DIRECTIONS
From the records below, please print only the lines from the one containing "Analyst: Yes, modelled" through the one containing "Engineer: Should I", both included. Skip the pictures.

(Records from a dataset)
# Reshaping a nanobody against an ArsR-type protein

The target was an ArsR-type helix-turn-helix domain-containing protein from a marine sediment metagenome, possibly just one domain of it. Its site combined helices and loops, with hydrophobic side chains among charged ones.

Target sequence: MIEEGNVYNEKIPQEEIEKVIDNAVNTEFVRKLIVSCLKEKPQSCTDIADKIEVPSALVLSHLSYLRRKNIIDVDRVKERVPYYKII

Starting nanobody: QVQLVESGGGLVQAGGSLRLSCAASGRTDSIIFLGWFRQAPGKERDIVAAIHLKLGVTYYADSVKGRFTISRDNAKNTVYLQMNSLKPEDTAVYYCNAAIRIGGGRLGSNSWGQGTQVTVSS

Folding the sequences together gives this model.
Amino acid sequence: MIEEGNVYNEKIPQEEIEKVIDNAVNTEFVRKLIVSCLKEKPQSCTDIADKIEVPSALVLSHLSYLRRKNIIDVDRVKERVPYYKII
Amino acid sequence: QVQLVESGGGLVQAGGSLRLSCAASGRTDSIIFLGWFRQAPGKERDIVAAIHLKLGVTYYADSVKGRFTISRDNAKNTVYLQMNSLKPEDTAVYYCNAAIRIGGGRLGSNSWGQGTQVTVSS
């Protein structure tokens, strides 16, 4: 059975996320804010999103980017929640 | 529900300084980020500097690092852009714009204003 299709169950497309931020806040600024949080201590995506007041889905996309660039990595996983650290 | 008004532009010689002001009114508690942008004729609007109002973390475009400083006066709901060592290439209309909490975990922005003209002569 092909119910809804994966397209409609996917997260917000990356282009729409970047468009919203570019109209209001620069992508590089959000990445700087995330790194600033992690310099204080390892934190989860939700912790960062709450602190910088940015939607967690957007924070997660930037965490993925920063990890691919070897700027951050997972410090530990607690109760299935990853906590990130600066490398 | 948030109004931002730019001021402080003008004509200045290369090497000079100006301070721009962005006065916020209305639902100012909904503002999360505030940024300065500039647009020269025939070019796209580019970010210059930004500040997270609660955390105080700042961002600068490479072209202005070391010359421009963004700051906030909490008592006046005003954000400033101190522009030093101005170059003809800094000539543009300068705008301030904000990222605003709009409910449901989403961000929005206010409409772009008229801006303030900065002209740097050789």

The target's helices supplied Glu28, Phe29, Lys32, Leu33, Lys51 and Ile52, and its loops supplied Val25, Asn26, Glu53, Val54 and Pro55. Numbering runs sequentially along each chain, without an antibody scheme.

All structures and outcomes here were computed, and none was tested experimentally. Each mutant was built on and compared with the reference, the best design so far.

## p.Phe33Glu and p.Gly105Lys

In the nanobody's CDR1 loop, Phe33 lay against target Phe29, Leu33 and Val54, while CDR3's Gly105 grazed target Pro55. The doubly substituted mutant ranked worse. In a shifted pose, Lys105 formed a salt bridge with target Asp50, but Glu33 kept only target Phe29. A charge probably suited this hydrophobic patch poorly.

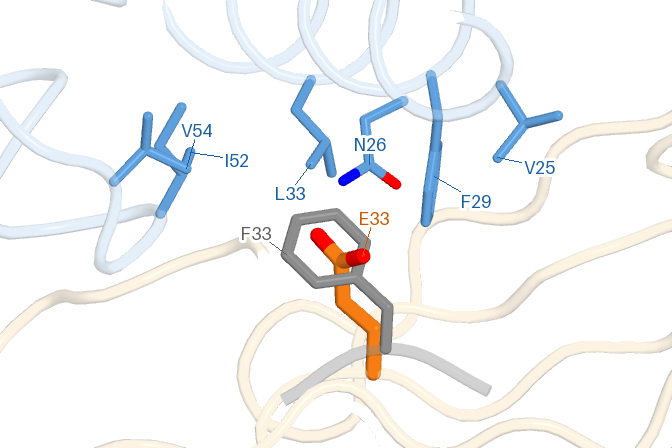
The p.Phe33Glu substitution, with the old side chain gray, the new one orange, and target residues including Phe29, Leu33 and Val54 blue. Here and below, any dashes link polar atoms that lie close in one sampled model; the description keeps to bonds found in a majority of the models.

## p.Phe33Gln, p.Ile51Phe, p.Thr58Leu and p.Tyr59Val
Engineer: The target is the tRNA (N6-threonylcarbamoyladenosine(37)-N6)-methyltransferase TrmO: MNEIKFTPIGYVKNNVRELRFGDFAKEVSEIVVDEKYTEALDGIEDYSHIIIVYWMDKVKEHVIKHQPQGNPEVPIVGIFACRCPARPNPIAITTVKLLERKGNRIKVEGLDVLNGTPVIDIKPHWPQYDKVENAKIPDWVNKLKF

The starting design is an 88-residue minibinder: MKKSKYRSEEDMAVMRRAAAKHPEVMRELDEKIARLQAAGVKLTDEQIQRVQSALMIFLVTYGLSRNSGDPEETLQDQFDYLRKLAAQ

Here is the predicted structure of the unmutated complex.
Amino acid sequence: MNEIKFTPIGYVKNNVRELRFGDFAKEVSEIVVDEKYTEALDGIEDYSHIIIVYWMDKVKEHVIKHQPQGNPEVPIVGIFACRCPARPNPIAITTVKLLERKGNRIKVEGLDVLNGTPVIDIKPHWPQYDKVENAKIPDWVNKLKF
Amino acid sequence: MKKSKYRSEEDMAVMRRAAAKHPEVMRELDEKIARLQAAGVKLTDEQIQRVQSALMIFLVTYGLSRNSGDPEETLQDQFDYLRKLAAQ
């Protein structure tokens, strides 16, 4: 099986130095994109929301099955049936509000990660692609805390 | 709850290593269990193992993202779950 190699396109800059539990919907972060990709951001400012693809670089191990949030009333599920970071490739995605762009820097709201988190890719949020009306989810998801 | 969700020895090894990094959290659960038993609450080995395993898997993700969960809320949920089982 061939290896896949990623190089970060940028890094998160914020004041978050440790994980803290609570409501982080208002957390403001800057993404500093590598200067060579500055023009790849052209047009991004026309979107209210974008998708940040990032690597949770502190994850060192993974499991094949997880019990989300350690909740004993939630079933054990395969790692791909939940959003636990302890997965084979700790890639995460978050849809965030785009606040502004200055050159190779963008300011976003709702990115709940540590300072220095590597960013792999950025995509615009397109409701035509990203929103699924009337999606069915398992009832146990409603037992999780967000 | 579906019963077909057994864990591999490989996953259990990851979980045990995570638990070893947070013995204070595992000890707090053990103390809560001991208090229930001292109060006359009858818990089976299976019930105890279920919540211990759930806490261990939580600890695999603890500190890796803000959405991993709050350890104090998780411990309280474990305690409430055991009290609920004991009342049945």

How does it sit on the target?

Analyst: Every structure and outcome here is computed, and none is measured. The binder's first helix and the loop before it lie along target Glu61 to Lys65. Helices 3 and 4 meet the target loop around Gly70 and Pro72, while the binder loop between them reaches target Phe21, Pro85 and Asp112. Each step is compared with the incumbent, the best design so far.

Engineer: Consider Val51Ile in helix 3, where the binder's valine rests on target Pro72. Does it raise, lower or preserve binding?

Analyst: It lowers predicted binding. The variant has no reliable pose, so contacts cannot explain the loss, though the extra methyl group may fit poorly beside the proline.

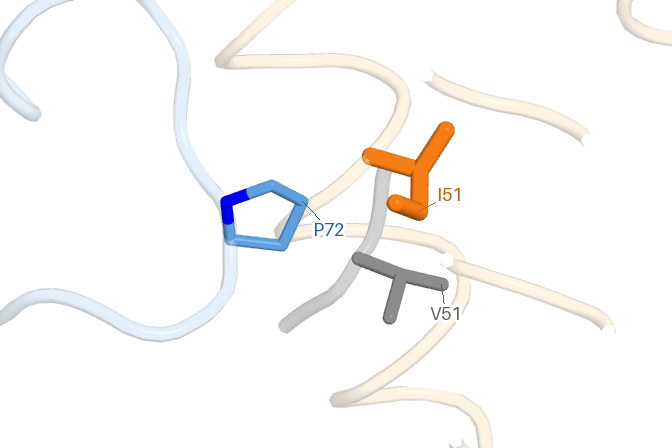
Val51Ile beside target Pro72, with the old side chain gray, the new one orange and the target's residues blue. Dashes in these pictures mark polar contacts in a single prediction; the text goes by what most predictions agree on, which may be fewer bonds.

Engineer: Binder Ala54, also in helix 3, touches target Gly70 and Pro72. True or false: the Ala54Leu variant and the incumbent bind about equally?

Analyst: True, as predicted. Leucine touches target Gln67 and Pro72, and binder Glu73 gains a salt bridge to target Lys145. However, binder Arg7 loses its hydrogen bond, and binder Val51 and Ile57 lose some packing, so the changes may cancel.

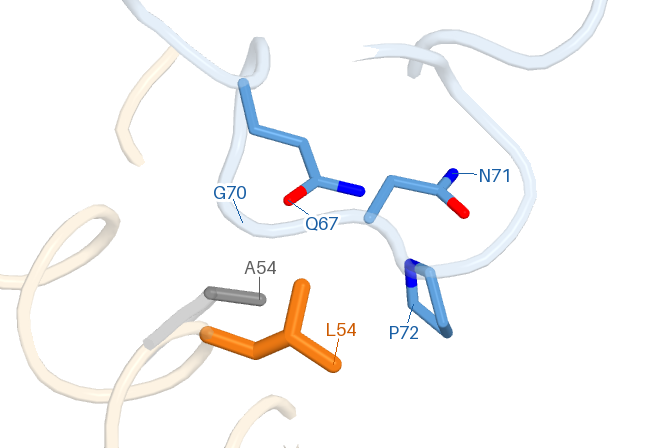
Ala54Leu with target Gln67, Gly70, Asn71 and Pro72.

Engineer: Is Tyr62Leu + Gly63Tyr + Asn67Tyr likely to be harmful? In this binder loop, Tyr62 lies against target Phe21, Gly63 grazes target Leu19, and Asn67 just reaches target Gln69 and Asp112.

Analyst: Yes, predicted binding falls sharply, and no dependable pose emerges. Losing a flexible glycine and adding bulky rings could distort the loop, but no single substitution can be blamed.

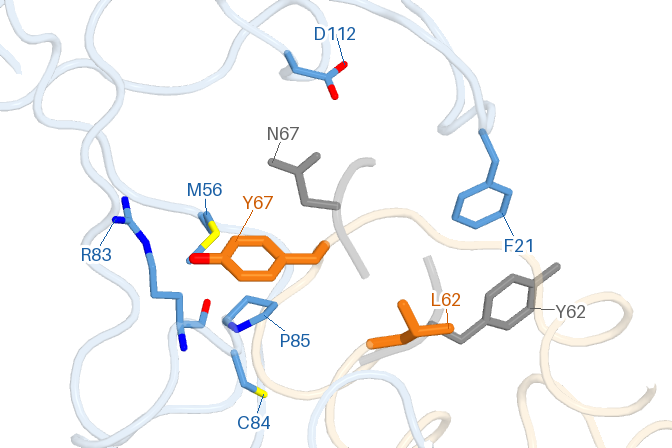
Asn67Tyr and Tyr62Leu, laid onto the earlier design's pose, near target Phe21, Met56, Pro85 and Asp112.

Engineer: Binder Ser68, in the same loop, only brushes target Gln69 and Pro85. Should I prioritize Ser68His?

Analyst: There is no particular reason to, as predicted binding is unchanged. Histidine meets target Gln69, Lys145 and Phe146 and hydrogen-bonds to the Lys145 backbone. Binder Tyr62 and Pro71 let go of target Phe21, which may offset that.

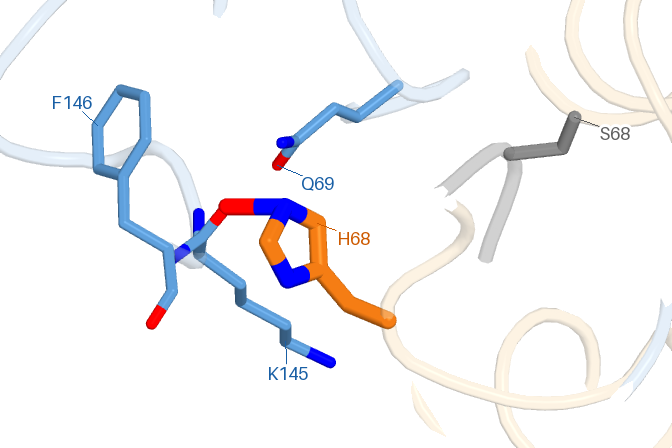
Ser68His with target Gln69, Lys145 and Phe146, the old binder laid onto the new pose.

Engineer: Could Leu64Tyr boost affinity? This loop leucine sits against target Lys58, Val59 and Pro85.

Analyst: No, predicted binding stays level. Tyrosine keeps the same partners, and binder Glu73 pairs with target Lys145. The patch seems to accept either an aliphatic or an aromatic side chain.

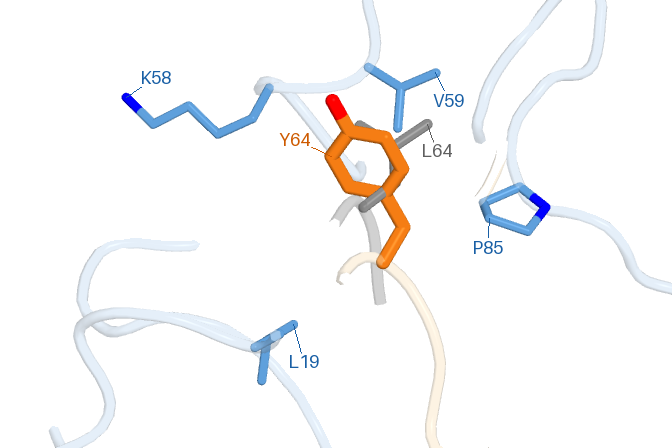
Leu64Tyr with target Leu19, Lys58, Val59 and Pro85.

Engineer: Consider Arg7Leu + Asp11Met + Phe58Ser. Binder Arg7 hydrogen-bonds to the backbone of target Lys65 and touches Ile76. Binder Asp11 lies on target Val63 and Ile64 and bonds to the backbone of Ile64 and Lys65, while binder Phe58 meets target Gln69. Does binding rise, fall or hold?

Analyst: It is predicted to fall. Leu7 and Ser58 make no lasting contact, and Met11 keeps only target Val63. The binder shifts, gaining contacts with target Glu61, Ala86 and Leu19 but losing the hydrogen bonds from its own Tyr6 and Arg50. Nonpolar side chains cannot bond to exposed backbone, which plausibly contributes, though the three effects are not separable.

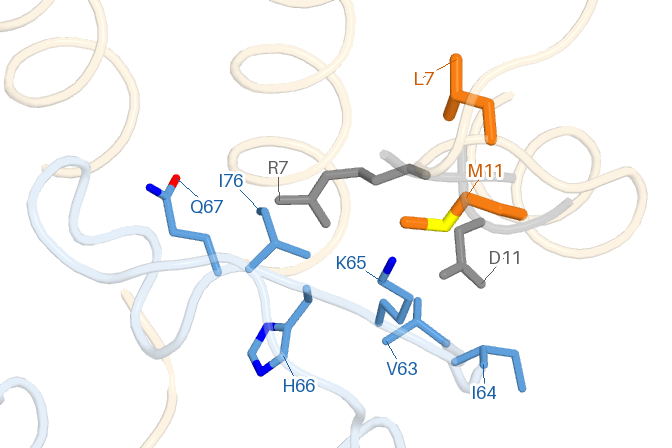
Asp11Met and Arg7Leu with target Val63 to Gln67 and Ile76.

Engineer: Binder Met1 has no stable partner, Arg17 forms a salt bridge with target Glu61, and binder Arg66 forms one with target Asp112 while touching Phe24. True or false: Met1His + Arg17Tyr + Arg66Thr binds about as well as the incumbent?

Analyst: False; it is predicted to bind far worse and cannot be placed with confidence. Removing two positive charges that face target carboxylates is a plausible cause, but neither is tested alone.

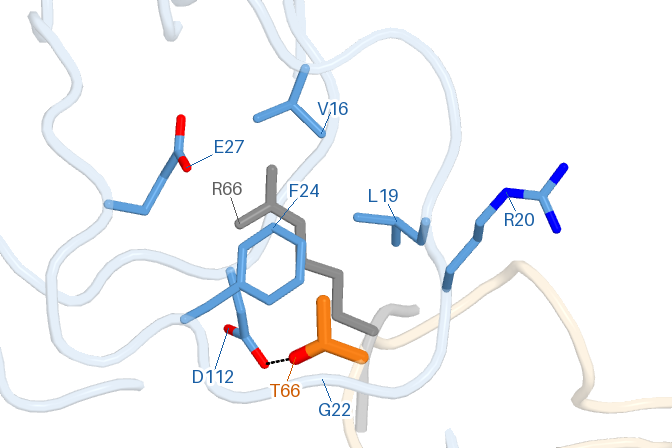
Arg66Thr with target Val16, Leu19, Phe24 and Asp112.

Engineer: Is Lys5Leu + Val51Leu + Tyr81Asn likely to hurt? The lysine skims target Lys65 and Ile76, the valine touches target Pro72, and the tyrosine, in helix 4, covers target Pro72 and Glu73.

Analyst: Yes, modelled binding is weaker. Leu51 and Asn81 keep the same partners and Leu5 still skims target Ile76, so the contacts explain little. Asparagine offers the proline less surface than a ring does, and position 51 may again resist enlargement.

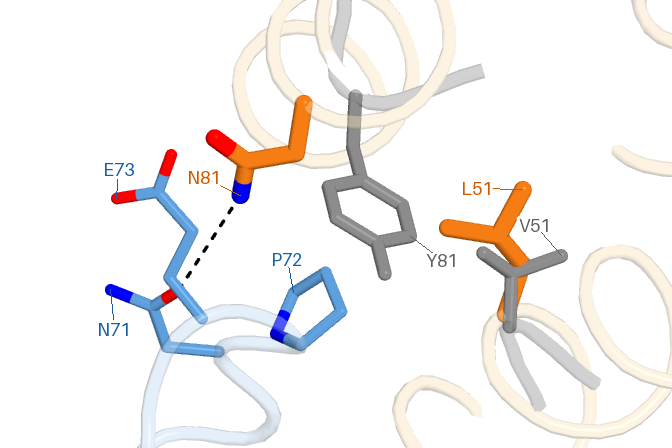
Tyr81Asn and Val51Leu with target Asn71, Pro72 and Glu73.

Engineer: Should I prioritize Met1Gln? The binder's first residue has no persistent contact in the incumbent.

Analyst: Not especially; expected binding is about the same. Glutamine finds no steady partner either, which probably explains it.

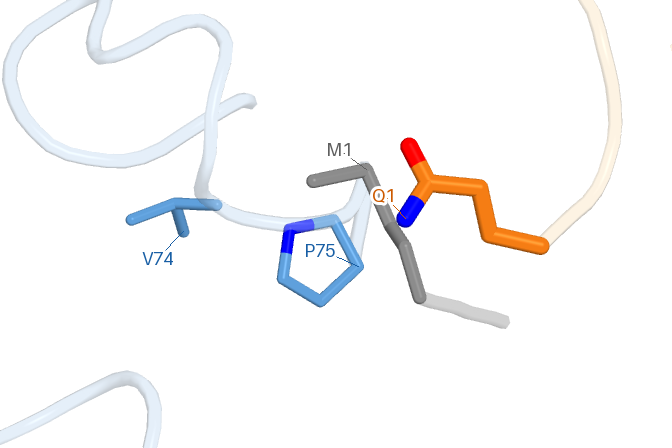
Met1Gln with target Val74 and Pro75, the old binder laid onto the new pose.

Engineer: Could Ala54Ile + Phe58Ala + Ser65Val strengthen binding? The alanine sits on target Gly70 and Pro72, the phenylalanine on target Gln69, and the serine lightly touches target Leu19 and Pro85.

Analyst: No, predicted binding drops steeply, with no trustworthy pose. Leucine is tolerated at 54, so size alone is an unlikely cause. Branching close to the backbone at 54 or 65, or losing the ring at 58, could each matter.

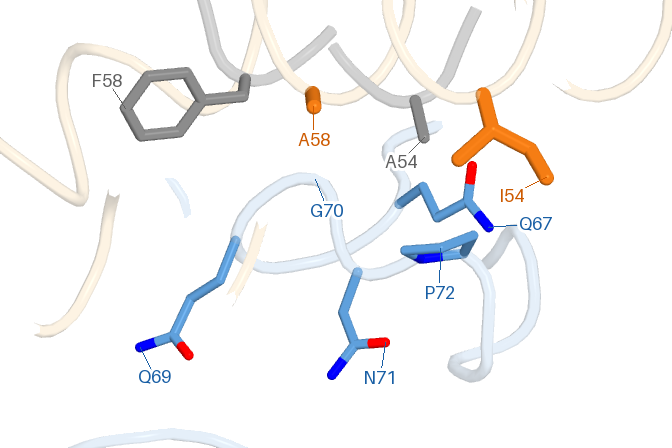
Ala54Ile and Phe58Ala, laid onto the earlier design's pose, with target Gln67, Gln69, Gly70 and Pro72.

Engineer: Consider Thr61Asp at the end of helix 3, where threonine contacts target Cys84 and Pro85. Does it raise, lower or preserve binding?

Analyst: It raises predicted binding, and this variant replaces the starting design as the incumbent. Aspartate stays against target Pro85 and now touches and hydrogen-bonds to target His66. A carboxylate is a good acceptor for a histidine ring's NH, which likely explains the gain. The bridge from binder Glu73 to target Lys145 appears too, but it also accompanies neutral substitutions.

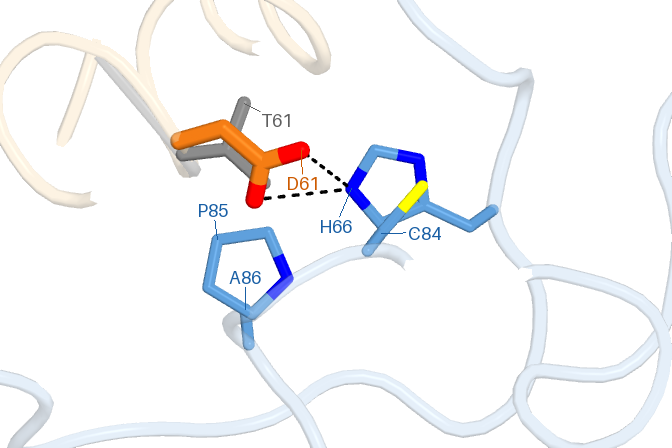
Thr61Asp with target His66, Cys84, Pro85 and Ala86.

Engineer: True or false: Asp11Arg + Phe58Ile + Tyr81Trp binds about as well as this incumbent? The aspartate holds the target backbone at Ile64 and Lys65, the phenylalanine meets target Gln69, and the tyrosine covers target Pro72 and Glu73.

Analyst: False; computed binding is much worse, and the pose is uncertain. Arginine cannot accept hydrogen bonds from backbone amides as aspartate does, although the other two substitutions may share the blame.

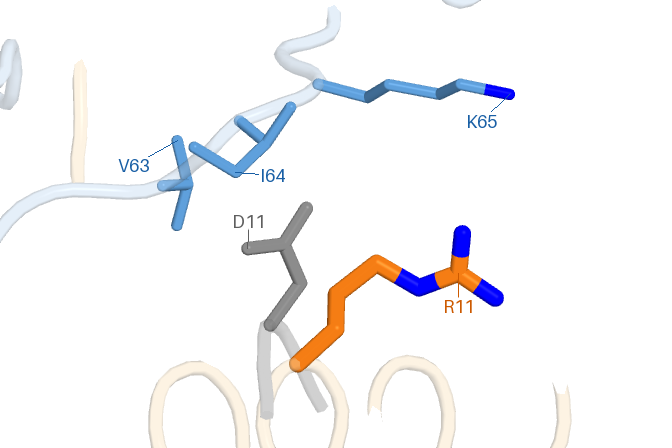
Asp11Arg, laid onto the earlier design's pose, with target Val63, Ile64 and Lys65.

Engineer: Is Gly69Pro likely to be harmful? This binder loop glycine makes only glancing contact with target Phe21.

ANSWER TO THIS PROBLEM
Analyst: Yes, modelled binding is weaker. Leu51 and Asn81 keep the same partners and Leu5 still skims target Ile76, so the contacts explain little. Asparagine offers the proline less surface than a ring does, and position 51 may again resist enlargement.

Tyr81Asn and Val51Leu with target Asn71, Pro72 and Glu73.

Engineer: Should I prioritize Met1Gln? The binder's first residue has no persistent contact in the incumbent.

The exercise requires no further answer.